La idea que señalas de un “PCE hegemónico en la resistencia antifranquista” y un “PSOE paralizado en los tiempos de la dictadura” me parece que necesita de matices, pero que es sustancialmente válida, sin perjuicio del reconocimiento, al menos, de tres cosas: la autonomía de muchos movimientos y expresiones sociales de oposición a la dictadura, el papel de otros partidos situados a la izquierda y el papel de otros partidos socialistas o socialdemócratas que no estaban (luego la mayoría lo estarán) dentro del PSOE.
Por otra parte, creo que para explicar la implosión del PCE y el éxito del PSOE en la transición no basta la hipótesis de la adaptabilidad a un medio cambiante, una metáfora de reminiscencias darwinistas. Por supuesto que tiene que ver el grado de adecuación de sus propuestas y de su imagen a las tendencias ideológicas de una sociedad plural, así como al nuevo ecosistema político post-dictatorial en el que estas se expresaban. Pero junto a eso también hay que considerar otros cambios de fondo que se estaban produciendo a nivel global: una profunda reconfiguración sociológica en el contexto de la crisis estructural del capitalismo de postguerra que va a segar la hierba bajo los pies de los partidos comunistas. También hay que ver los recursos y estigmas muy desiguales con que cada uno contaba: respaldos internacionales, tratamiento por parte del Estado, peso de las memorias respectivas, pervivencia de imágenes construidas durante la dictadura y en el contexto de la Guerra Fría, etc. Al mismo tiempo hay que ver las decisiones que ambos partidos fueron tomando: los virajes que imprimieron, su capacidad comunicativa, la gestión de sus conflictos internos, etc. Y hay que ver la diacronía de un proceso en el que el declive de uno fue alimentado el ascenso de otro, y viceversa.

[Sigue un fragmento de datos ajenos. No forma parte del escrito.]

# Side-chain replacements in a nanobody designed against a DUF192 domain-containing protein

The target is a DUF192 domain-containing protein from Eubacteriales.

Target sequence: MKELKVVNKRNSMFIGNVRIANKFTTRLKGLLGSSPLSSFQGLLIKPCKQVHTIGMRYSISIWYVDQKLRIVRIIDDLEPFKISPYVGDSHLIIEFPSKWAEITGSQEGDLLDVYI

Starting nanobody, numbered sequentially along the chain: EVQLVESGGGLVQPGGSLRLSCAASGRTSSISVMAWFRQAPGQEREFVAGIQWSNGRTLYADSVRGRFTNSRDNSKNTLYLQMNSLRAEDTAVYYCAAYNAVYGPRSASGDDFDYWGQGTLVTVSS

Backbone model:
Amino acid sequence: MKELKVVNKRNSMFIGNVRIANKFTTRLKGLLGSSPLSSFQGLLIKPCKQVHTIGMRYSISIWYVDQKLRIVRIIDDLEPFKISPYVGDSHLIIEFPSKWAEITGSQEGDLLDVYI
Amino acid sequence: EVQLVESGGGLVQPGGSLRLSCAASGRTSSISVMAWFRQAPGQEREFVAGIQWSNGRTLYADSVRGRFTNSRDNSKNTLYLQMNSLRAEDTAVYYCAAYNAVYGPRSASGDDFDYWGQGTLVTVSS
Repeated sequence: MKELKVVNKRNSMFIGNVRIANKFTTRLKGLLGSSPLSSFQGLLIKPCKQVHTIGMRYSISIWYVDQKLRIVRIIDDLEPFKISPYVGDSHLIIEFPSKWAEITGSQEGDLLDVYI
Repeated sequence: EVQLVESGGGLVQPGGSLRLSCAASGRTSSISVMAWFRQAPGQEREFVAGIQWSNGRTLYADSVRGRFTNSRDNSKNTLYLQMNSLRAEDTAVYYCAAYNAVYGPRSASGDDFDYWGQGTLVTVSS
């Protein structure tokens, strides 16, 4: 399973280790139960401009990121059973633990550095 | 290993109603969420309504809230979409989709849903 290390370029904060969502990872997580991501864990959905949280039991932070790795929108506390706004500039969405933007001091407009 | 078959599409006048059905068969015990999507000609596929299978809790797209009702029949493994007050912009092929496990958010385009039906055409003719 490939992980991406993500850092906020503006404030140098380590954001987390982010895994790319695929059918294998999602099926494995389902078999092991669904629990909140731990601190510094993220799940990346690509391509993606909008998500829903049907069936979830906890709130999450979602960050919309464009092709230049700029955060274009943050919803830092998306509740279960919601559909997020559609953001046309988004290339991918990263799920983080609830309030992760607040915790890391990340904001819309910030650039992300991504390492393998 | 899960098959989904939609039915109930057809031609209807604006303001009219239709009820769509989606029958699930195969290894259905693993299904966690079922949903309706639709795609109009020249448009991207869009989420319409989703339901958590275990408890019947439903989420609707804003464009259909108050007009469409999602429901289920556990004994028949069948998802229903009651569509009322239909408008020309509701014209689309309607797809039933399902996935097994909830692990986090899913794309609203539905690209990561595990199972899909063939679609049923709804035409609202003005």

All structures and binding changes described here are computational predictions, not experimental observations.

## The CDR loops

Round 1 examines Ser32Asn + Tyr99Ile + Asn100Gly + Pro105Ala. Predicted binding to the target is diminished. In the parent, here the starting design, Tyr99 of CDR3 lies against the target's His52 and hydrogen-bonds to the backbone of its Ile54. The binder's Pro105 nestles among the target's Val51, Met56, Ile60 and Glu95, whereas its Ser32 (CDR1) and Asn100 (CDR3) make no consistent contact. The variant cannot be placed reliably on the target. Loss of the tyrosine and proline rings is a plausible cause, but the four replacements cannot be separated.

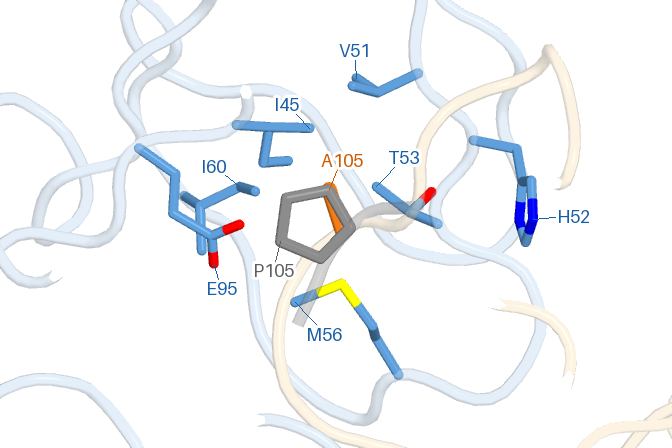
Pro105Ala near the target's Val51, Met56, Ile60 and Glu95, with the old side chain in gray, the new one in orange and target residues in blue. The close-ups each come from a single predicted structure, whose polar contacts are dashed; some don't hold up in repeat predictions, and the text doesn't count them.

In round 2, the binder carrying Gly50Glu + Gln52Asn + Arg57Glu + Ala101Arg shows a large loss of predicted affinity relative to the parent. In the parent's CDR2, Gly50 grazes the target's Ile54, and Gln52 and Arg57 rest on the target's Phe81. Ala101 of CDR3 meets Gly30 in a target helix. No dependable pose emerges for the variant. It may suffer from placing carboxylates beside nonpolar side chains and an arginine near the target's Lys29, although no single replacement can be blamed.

Y, por supuesto, hay que ver sus respectivos liderazgos, más efectivo en el caso del PSOE. Carrillo era una persona de edad avanzada procedente del exilio y de la Guerra Civil, alejado de las nuevas generaciones y, sobre todo, muy estigmatizado tras años de propaganda anticomunista confeccionada por la dictadura y algunas figuras del exilio. Por el contrario, Felipe González se prestaba a una mayor identificación con las nuevas generaciones y con aquellas que consideraban llegado el momento de un relevo generacional. La imagen que Felipe González proyectaba era la de un joven sin conexión directa con la Guerra Civil, crecido y formado en España, un abogado (muy del gusto de las clases medias) laboralista (lo que le conectaba con los trabajadores), creyente en su fuero íntimo y más pragmático que socialista: una imagen que encajaba mejor en el imaginario inducido de las mayorías sociales.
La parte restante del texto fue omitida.